* **Exercise directions**
The lines in the listing below are to be given again exactly, starting at the line holding "Binder arginine 56" and ending at the line holding "Serine 100 to isoleucine, beside". Do not include pictures.

* **Material for the task**
============================================================

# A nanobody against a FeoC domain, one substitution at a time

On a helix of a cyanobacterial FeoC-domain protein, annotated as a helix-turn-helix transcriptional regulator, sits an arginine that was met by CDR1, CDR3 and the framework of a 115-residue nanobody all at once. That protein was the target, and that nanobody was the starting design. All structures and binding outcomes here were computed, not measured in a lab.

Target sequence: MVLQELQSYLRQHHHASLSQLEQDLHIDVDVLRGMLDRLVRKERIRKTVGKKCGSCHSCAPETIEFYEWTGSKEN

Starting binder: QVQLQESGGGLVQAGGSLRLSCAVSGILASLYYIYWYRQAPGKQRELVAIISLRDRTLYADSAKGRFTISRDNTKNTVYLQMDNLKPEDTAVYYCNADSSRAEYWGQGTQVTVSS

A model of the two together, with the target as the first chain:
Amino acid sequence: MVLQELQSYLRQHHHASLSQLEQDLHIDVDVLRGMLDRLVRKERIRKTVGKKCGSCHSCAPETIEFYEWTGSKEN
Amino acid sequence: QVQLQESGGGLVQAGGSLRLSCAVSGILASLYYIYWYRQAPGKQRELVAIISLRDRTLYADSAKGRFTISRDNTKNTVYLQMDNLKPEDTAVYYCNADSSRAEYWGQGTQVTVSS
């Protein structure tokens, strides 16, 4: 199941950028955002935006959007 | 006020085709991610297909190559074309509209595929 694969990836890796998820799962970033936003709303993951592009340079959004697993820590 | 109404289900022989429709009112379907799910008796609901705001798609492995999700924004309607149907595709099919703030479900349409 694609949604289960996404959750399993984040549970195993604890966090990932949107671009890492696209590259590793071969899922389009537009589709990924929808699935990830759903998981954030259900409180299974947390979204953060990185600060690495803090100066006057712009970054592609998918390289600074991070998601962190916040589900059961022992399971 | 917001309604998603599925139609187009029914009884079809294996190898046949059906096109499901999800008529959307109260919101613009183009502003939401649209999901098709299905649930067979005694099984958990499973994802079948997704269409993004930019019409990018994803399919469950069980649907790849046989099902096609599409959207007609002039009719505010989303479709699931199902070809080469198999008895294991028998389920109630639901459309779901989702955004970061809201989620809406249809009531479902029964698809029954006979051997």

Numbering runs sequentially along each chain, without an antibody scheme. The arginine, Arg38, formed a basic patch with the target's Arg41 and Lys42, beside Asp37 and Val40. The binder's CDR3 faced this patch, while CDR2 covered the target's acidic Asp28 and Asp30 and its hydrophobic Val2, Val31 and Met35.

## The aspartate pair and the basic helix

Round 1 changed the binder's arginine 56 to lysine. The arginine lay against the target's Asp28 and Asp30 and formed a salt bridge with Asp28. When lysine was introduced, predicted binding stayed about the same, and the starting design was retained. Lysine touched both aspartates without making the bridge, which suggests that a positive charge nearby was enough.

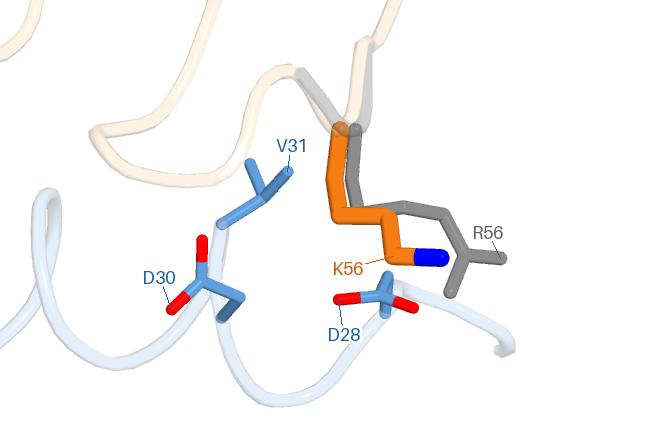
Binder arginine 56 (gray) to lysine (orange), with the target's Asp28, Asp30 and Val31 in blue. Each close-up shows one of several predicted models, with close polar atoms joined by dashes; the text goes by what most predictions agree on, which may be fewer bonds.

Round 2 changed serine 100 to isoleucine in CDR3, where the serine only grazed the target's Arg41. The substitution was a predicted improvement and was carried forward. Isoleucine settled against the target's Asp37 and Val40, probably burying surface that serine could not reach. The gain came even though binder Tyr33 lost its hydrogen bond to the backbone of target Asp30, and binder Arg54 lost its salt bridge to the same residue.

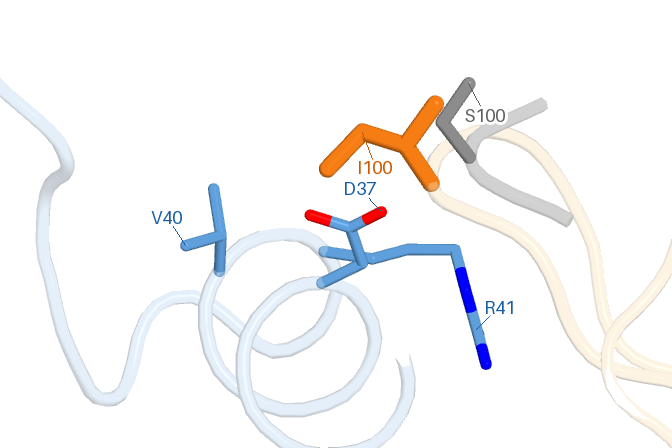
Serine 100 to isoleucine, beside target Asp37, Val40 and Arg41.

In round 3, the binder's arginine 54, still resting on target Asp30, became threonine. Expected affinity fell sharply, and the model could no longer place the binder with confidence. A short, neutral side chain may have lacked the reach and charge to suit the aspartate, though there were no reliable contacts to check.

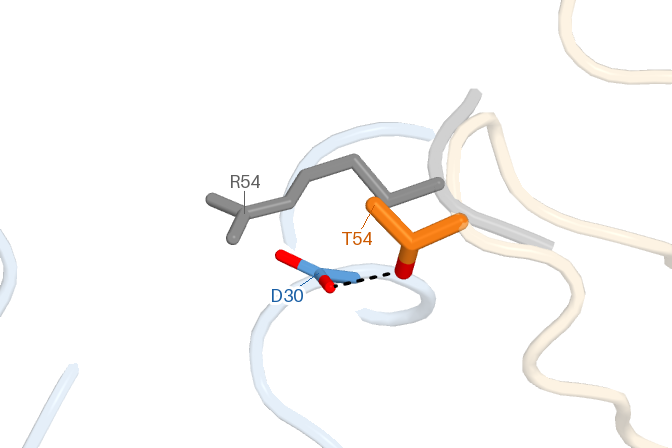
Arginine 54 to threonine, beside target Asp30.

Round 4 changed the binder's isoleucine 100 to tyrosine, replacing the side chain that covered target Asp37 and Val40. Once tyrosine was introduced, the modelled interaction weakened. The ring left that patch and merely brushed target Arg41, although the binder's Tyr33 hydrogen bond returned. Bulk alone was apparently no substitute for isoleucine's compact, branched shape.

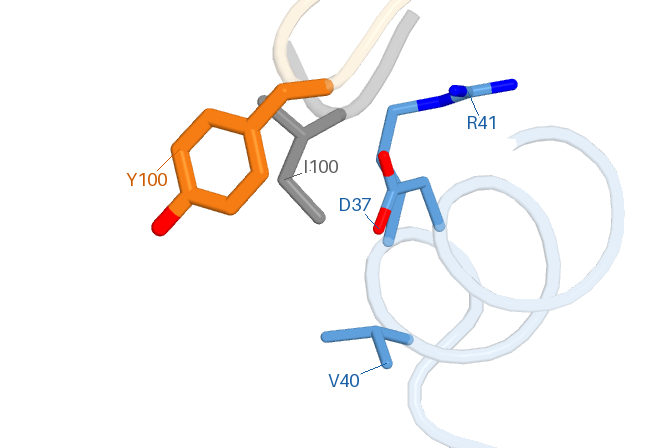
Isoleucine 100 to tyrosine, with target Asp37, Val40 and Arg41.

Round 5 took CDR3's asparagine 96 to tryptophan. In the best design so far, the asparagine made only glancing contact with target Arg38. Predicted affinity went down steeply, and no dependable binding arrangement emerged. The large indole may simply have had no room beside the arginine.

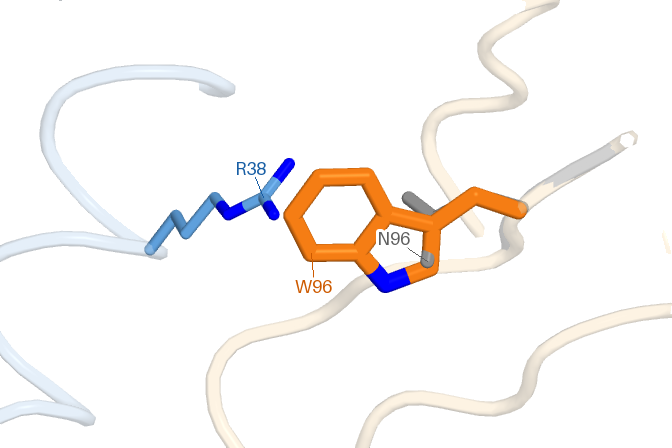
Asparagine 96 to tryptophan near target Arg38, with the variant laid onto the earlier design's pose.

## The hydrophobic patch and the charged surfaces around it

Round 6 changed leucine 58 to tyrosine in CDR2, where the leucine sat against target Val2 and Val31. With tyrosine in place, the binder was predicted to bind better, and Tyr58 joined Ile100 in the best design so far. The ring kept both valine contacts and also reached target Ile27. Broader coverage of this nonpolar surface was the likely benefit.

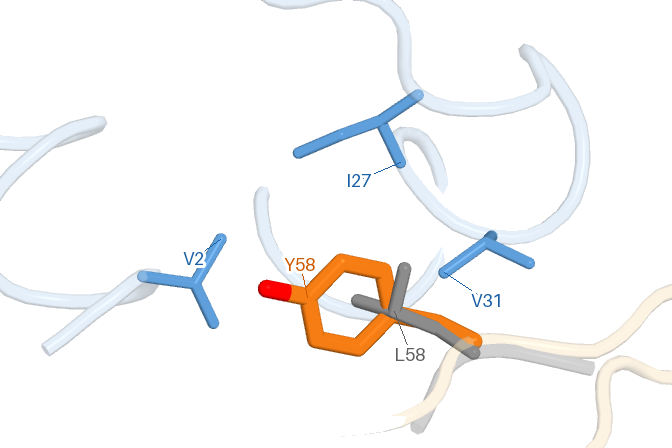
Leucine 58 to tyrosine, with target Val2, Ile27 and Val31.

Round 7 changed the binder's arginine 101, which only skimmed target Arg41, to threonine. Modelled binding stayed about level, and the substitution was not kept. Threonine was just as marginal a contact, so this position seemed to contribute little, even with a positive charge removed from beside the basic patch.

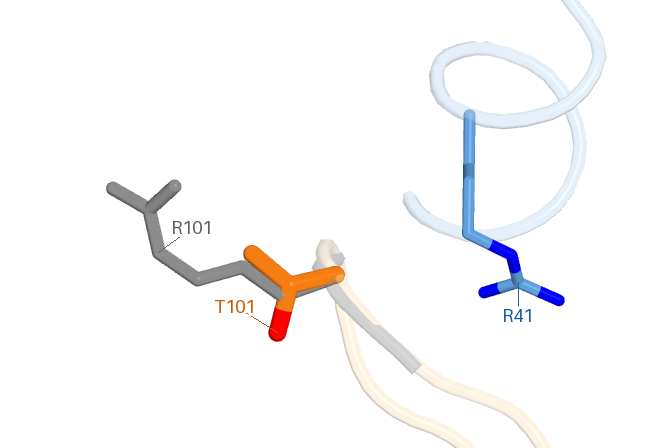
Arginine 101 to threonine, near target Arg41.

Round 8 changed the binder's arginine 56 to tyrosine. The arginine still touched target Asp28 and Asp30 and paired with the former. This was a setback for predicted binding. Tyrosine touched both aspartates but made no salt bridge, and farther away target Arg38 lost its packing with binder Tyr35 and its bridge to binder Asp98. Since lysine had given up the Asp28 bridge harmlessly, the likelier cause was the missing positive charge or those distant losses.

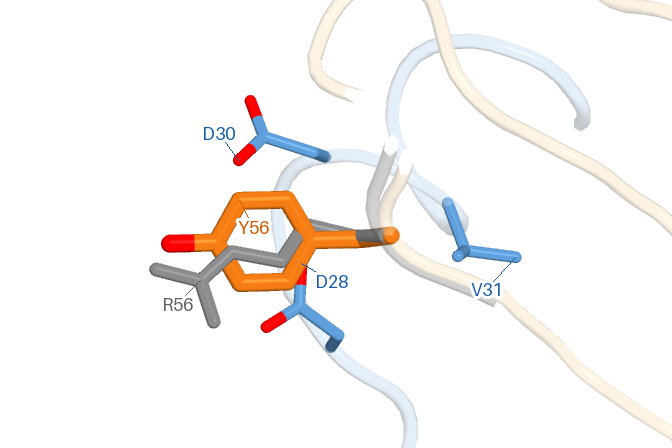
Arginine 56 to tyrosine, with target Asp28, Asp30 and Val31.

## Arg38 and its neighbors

============================================================

* **Exercise solution**
Binder arginine 56 (gray) to lysine (orange), with the target's Asp28, Asp30 and Val31 in blue. Each close-up shows one of several predicted models, with close polar atoms joined by dashes; the text goes by what most predictions agree on, which may be fewer bonds.

Round 2 changed serine 100 to isoleucine in CDR3, where the serine only grazed the target's Arg41. The substitution was a predicted improvement and was carried forward. Isoleucine settled against the target's Asp37 and Val40, probably burying surface that serine could not reach. The gain came even though binder Tyr33 lost its hydrogen bond to the backbone of target Asp30, and binder Arg54 lost its salt bridge to the same residue.

Serine 100 to isoleucine, beside target Asp37, Val40 and Arg41.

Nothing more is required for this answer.